Capitalism remains controversial — 5 Comments

  1. … because our moral psychology evolved in steady-state economies in which “share equally” and “share proportionately to status” were pretty much the only distributive rules, and “encourage future production and innovation” was not especially relevant?

  2. The reason is that most market prices tend to be quite sticky (or resistant to change).

    In his 1998 book “Asking About Prices”, Alan Blinder published the results of his survey of 200 firms (chosen on how well they represented US GDP).
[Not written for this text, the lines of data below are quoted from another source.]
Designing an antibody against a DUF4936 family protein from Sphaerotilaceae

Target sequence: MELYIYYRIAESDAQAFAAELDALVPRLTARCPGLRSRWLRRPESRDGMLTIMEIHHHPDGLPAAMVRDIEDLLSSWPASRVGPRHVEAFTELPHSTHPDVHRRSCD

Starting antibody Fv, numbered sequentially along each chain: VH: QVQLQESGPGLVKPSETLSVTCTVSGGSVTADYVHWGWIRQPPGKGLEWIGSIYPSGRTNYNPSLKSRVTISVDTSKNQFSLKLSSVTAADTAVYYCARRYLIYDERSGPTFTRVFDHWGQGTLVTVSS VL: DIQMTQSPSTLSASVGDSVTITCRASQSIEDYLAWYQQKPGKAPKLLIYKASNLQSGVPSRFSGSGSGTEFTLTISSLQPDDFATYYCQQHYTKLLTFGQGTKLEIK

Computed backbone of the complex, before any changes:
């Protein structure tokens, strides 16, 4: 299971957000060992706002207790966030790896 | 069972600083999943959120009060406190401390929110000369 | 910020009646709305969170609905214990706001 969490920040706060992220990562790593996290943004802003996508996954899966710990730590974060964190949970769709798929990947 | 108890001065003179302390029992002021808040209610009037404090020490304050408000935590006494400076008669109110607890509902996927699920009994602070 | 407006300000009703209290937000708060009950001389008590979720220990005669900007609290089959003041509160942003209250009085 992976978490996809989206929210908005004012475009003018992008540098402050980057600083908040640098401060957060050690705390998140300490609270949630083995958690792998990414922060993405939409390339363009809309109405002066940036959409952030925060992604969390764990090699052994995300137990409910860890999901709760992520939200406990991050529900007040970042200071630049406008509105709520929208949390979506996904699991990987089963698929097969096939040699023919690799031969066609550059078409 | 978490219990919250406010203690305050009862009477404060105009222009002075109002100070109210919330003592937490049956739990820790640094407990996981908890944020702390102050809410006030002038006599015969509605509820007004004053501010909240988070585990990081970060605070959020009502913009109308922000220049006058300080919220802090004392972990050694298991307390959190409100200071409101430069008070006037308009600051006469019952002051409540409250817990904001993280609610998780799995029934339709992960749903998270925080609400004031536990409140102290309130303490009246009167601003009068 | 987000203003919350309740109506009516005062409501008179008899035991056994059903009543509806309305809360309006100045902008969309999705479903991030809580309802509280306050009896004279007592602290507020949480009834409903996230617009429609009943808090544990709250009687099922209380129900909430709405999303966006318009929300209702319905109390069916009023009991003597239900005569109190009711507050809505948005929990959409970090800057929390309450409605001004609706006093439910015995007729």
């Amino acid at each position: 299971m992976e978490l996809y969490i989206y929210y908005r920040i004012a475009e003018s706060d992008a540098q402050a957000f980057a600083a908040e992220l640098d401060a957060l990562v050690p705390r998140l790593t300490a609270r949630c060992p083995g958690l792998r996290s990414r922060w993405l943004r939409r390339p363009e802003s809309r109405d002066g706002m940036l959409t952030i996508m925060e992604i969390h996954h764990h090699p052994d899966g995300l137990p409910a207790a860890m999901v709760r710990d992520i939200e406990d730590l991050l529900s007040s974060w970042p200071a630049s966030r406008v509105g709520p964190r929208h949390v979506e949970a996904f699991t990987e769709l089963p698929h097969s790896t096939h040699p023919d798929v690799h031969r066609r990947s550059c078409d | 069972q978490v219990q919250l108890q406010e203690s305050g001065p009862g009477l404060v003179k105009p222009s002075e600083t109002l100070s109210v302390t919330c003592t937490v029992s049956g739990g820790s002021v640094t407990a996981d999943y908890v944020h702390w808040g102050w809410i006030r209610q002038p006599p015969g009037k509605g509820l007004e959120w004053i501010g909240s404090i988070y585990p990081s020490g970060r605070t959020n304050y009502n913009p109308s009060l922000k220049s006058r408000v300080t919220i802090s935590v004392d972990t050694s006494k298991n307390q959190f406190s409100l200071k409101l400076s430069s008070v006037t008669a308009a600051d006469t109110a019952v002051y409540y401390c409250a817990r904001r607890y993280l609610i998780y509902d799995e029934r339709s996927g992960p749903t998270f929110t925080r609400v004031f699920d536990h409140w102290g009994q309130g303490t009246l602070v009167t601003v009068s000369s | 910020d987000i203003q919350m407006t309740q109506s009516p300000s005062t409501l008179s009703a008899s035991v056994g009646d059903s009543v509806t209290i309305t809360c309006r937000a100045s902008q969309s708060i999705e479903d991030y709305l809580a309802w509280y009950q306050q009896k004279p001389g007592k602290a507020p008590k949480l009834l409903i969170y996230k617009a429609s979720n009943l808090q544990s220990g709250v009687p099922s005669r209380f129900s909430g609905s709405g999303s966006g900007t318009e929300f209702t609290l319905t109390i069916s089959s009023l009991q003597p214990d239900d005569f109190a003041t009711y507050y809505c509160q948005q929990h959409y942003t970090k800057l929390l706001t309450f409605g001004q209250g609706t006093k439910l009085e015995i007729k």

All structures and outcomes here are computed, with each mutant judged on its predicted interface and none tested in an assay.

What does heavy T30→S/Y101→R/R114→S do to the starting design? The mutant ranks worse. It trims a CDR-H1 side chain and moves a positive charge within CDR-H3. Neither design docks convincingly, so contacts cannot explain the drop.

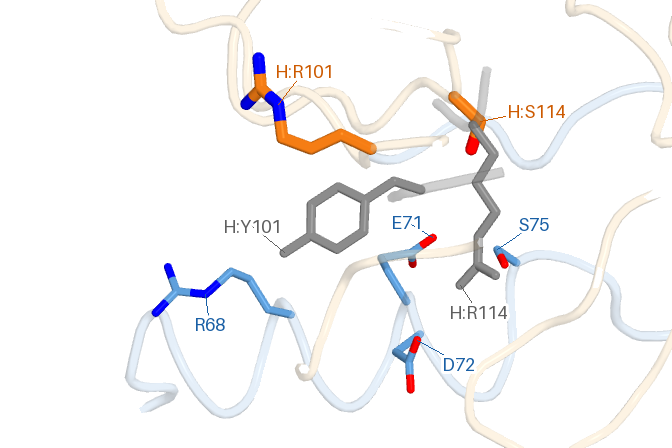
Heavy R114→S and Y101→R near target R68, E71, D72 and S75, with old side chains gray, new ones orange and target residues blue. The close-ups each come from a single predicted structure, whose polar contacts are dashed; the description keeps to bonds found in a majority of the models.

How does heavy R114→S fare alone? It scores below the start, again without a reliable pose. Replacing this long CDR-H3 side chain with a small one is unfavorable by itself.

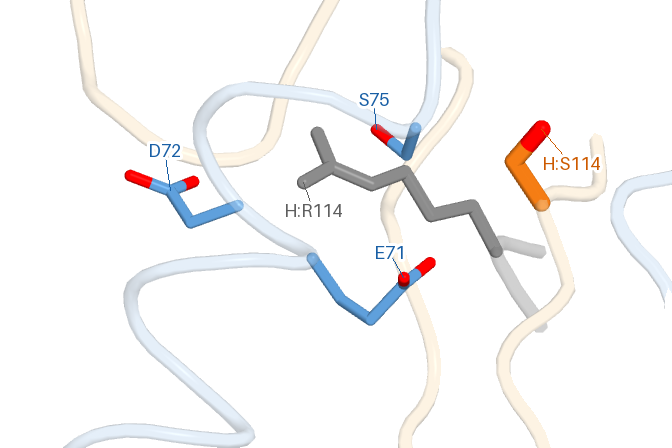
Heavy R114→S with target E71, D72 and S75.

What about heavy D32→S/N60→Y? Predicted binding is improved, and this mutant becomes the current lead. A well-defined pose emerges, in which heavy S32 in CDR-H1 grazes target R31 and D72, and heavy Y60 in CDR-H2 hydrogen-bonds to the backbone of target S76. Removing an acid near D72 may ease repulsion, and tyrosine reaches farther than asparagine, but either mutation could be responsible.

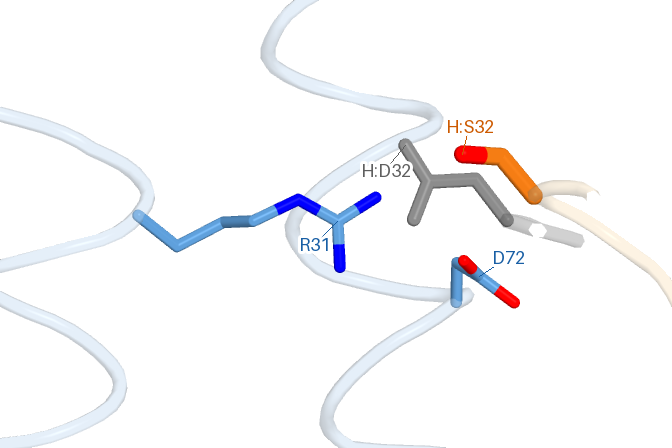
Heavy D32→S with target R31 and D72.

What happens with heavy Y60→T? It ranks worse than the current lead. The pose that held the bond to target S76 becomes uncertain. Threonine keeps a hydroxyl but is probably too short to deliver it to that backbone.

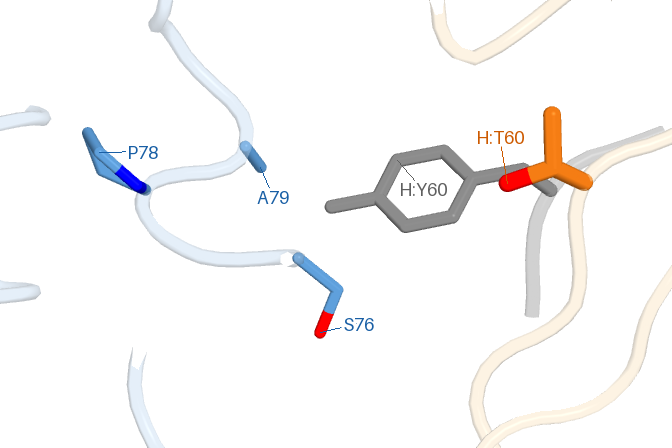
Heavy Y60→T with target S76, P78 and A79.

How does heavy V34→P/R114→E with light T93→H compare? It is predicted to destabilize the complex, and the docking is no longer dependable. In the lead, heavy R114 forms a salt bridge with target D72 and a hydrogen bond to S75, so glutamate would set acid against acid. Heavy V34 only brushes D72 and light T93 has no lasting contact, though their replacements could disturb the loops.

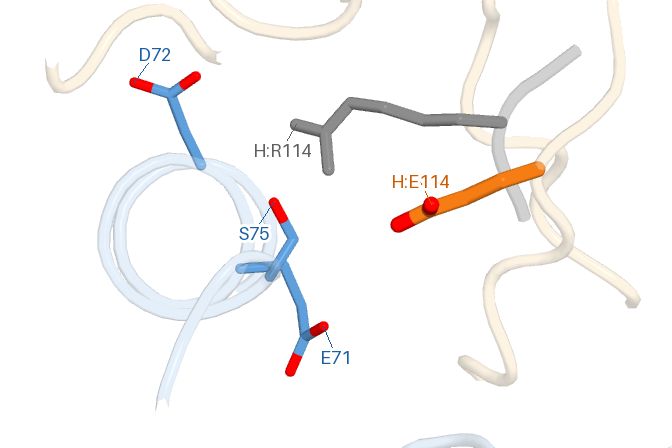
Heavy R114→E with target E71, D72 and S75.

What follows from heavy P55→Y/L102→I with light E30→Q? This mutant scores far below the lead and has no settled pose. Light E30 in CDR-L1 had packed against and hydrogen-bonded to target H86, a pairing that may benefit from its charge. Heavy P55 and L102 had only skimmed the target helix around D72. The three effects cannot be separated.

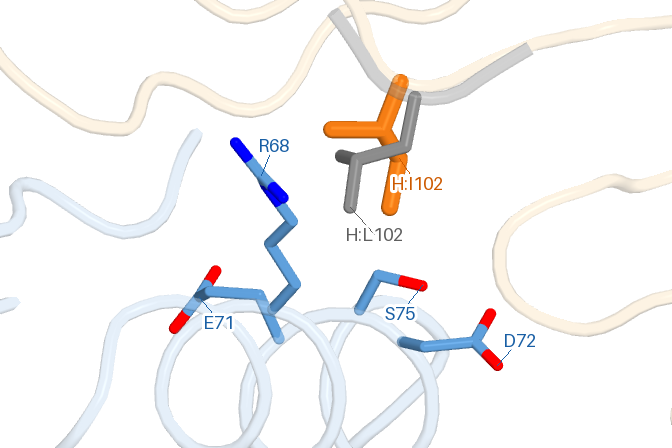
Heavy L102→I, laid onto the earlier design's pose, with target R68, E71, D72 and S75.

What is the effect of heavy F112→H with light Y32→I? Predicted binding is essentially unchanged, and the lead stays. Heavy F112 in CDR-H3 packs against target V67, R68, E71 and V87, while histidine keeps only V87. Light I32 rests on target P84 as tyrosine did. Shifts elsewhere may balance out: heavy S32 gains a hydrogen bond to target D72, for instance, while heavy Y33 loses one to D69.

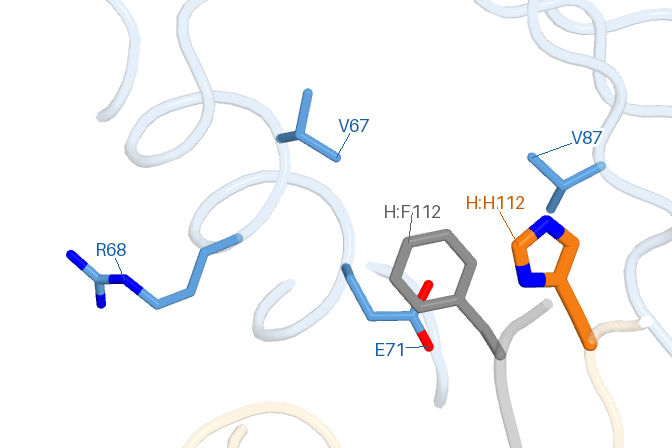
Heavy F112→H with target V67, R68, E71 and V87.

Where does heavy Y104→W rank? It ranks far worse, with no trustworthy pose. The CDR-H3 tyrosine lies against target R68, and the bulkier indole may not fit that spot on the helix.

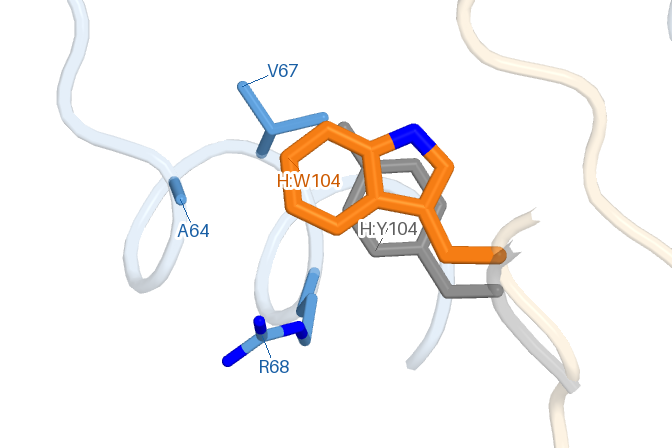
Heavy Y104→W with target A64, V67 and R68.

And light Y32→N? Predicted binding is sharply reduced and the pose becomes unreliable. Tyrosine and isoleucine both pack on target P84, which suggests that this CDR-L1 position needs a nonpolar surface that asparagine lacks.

According to “Table 4.1: Number of Price Changes in a Typical Year (n=186 responses)”,

    FREQUENCY PERCENTAGE OF FIRMS CUMULATIVE PERCENTAGE
    less than 1 10.2% 10.2%
    1 39.2% 49.2%
    1.01 to 2 15.6% 65.0%
    2.01 to 4 12.9% 77.9%
    4.01 to 12 7.5% 85.4%
    12.01 to 52 4.3% 89.7%
    52.01 to 365 8.6% 98.6%
    more than 365 1.6% 100.0%

    (source: https://www.russellsage.org/sites/all/files/blinder_tables%20figures.pdf)

    Be sure to also look at Tables 4.3-4.5 (which show how much lag in months there is after a change in demand or cost), 4.7 (which shows the time interval periodic price reviews), and 4.8 (“When You Do Raise or Lower Prices, Do You Normally Do It All at Once or in a Series of Smaller Change?).

    Presumably, many Americans do not see opposition to surge pricing as inconsistent with support for capitalism because most markets do not resemble auctions (or, alternatively, most markets are very slowly moving auctions).

    A link to the publisher’s website for Blinder’s book:
    https://www.russellsage.org/publications/asking-about-prices

  3. Ugh. Table 4.1 did not format well. I hope this is more legible.

    FREQUENCY | PERCENTAGE OF FIRMS | CUMULATIVE PERCENTAGE
    less than 1 | 10.2% | 10.2%
    1 | 39.2% | 49.2%
    1.01 to 2 | 15.6% | 65.0%
    2.01 to 4 | 12.9% | 77.9%
    4.01 to 12 | 7.5% | 85.4%
    12.01 to 52 | 4.3% | 89.7%
    52.01 to 365 | 8.6% | 98.6%
    more than 365 | 1.6% | 100.0%

    Since the prices of most real goods tend to change infrequently (at least in a low inflation economy), our moral intuitions or psychology do not usually have to directly face the logic of supply and demand through minute-by-minute or daily price changes (unless you directly participate in financial markets). Hence the spectacle of people who have been socialized in (and usually benefited from living in) market/capitalist economies for generations, but have not internalized surge pricing as an acceptable way to distribute goods.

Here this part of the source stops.